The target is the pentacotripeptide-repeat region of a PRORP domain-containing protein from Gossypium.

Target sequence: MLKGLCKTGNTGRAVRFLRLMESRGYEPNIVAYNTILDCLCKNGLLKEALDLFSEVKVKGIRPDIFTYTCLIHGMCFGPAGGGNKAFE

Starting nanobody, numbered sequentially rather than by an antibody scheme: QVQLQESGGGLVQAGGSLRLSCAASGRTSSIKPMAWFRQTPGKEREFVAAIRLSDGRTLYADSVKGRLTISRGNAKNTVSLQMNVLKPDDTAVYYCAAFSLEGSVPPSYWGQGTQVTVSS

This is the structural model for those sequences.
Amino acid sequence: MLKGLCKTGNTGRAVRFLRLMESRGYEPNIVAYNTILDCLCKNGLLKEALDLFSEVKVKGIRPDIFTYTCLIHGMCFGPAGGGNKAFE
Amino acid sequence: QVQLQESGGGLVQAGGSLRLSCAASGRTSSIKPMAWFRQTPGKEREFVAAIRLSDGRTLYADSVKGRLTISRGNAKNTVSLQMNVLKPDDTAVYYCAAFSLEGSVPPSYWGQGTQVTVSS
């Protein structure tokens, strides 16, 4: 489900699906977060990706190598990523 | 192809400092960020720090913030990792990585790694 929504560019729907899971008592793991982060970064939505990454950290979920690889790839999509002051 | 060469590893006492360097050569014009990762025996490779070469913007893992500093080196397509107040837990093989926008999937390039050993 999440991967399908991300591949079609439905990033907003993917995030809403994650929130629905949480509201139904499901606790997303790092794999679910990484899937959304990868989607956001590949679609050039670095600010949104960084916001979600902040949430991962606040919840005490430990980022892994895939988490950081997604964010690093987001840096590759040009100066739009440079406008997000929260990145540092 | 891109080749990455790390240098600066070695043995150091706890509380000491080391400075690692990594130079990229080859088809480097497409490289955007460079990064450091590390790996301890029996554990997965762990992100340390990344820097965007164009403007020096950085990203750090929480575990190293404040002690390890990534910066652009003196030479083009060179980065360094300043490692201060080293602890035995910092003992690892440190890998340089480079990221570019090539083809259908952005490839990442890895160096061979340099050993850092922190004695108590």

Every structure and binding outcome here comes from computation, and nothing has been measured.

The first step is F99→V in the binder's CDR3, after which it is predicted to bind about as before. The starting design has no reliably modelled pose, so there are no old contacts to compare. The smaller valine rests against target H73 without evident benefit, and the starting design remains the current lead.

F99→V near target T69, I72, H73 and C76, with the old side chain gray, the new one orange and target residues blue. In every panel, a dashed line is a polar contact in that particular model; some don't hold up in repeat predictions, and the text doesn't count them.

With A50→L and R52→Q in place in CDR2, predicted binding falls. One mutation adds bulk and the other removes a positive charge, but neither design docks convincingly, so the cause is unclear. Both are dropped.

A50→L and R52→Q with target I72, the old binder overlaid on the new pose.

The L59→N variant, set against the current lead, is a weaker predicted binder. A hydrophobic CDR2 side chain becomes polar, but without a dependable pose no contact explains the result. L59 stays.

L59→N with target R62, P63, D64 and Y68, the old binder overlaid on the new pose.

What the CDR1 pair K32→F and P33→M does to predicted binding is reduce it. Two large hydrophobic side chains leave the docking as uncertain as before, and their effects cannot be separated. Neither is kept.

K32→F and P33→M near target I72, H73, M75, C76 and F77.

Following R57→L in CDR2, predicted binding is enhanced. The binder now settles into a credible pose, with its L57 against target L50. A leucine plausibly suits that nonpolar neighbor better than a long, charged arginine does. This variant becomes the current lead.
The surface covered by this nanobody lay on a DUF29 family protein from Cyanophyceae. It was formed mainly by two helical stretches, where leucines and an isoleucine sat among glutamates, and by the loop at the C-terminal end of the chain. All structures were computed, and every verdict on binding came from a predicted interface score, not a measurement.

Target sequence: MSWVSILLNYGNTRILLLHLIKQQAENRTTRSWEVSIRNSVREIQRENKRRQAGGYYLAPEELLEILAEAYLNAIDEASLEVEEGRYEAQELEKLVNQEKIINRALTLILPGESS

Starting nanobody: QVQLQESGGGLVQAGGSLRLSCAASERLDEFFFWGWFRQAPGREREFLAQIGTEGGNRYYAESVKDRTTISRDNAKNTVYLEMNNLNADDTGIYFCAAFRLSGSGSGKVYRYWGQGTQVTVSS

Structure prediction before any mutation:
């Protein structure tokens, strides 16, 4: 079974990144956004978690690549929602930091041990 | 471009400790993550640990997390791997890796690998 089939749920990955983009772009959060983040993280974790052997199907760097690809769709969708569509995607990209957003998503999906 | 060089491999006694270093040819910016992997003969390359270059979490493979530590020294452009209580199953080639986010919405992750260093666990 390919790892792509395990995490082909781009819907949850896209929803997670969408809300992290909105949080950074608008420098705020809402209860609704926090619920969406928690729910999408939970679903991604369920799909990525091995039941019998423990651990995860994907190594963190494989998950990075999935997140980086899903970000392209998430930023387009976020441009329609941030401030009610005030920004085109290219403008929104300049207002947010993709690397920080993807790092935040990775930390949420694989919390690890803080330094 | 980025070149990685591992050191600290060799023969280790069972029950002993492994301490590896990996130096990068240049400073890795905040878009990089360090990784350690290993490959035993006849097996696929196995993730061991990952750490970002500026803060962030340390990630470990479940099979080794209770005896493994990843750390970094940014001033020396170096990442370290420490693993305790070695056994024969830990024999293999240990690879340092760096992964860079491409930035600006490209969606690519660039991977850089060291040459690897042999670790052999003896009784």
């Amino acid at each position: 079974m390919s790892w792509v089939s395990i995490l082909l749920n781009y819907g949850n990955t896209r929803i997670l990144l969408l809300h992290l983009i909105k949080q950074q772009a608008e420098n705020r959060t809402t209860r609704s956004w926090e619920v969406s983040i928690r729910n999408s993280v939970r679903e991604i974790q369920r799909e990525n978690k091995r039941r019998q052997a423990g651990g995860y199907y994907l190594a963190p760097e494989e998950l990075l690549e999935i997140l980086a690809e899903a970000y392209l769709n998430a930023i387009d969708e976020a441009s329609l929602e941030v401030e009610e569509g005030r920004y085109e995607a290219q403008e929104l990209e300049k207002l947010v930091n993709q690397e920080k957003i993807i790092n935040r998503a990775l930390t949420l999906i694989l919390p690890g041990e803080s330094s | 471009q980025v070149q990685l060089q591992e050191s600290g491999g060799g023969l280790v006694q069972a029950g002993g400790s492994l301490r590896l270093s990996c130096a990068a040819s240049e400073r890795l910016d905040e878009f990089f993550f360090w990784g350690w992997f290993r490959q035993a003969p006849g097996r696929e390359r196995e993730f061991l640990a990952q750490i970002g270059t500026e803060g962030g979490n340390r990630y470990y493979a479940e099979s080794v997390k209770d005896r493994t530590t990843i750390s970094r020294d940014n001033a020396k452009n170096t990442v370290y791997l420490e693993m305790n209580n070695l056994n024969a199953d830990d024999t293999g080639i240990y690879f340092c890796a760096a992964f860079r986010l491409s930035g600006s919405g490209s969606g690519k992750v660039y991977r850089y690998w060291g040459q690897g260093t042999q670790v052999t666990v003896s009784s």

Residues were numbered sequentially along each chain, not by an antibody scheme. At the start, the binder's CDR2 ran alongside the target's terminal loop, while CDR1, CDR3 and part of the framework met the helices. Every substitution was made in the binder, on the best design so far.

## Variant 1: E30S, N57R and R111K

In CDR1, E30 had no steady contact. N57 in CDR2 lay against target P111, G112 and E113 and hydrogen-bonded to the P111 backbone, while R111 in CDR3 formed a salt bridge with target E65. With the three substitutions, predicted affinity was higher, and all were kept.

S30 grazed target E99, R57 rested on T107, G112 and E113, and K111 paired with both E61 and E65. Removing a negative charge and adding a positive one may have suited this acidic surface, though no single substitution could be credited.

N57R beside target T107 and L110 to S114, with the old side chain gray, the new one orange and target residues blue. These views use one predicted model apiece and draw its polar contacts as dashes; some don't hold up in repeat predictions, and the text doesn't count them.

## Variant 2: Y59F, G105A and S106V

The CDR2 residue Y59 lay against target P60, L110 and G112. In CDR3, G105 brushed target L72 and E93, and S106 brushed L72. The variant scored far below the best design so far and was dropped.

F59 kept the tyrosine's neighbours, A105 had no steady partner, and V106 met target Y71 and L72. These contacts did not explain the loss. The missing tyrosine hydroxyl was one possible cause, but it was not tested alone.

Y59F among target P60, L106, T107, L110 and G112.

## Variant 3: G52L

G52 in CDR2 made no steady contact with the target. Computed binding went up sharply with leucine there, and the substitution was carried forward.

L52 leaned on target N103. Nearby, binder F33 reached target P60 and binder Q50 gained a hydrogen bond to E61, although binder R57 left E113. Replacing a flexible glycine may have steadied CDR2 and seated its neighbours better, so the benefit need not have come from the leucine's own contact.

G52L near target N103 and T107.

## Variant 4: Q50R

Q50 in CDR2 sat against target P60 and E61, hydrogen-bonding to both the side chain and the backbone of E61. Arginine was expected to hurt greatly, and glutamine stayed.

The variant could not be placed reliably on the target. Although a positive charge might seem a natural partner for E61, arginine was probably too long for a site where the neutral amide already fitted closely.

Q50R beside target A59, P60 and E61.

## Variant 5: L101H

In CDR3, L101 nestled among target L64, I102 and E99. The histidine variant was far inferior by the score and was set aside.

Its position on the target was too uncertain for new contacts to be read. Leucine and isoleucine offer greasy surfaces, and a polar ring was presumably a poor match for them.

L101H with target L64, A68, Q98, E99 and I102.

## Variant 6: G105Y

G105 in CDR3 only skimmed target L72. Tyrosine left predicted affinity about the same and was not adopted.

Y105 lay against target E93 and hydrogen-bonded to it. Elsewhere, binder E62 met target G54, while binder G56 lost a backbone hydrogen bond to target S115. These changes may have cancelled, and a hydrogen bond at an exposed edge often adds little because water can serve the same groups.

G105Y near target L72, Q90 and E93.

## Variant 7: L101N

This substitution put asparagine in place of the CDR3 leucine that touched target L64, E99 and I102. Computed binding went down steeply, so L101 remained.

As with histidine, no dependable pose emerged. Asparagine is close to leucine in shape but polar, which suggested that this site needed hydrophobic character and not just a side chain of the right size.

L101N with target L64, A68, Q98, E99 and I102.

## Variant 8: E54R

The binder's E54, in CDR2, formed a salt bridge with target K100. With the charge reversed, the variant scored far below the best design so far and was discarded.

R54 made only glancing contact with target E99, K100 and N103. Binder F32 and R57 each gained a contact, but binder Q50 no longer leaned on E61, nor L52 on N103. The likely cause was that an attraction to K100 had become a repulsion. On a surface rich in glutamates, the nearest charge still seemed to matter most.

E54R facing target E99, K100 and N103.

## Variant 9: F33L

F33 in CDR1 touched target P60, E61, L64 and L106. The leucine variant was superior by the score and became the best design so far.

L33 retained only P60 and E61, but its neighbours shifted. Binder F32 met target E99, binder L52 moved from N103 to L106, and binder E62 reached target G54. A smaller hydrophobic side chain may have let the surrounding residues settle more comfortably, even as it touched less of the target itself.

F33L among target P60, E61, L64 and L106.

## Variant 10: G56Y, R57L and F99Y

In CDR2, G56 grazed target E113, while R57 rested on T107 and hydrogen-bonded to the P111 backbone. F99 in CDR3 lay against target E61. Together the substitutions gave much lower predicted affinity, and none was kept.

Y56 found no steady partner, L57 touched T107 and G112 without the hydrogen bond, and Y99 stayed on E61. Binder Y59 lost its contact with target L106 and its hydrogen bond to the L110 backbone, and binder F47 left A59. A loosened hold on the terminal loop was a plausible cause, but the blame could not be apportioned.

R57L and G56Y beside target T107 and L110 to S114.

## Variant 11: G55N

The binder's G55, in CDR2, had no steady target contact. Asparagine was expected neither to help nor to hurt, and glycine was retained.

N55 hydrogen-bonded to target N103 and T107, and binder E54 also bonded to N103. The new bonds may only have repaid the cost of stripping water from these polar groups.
· · · · ·
▸ **Task statement**:
Write only the number of lines above in which the word "MLKGLCKTGNTGRAVRFLRLMESRGYEPNIVAYNTILDCLCKNGLLKEALDLFSEVKVKGIRPDIFTYTCLIHGMCFGPAGGGNKAFE" is found.

▸ **Answer section**:
2